### WHAT YOU NEED TO DO
Please copy each line from the entries that contains the string "bridge".

### DATA FOR THE TASK
((
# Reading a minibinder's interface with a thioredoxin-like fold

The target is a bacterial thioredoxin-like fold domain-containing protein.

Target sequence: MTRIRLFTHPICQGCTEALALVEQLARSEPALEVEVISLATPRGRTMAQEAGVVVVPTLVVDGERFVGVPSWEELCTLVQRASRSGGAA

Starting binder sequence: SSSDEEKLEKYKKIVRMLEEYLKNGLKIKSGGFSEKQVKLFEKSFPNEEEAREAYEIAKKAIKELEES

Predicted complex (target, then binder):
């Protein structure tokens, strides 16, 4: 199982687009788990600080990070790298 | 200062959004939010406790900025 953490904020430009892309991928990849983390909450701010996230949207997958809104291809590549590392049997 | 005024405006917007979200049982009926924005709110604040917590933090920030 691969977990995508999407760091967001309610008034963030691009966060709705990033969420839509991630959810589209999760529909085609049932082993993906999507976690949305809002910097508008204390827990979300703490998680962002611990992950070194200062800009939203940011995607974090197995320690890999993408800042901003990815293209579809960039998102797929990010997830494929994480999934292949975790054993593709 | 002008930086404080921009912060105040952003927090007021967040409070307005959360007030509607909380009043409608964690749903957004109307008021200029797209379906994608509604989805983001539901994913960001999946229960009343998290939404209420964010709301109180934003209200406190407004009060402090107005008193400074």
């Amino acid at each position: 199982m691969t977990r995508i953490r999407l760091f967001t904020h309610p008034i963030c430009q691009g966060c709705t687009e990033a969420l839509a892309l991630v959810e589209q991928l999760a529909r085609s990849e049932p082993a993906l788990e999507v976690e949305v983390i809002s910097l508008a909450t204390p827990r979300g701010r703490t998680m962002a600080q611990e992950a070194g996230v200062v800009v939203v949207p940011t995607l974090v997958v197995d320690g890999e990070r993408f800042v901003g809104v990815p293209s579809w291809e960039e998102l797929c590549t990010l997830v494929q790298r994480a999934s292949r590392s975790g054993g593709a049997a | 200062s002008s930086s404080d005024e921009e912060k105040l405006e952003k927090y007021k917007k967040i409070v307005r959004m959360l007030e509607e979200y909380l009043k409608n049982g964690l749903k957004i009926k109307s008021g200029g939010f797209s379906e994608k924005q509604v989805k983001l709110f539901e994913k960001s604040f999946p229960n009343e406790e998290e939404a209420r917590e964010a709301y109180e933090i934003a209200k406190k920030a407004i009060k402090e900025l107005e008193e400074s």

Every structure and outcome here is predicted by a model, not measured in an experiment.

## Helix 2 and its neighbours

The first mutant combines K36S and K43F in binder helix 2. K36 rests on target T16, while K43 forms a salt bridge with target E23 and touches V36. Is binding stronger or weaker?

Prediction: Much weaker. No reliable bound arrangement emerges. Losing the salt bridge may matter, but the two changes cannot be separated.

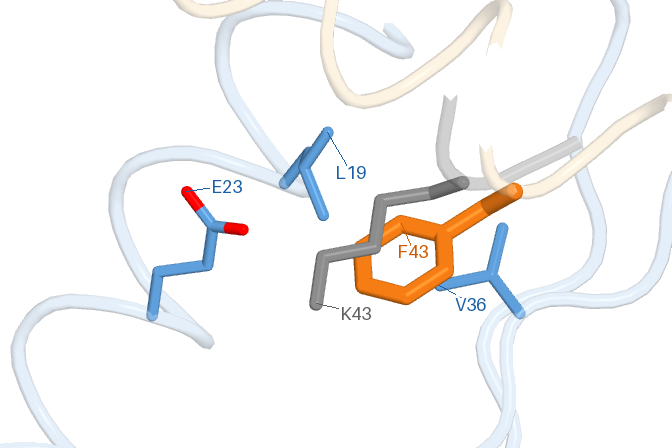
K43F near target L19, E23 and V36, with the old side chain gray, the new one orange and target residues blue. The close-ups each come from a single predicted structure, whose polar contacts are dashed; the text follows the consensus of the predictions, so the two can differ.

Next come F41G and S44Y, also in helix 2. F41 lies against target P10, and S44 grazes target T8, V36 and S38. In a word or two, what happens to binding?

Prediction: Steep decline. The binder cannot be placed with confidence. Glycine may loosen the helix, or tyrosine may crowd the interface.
))
### SOLUTION BELOW
The first mutant combines K36S and K43F in binder helix 2. K36 rests on target T16, while K43 forms a salt bridge with target E23 and touches V36. Is binding stronger or weaker?
Prediction: Much weaker. No reliable bound arrangement emerges. Losing the salt bridge may matter, but the two changes cannot be separated.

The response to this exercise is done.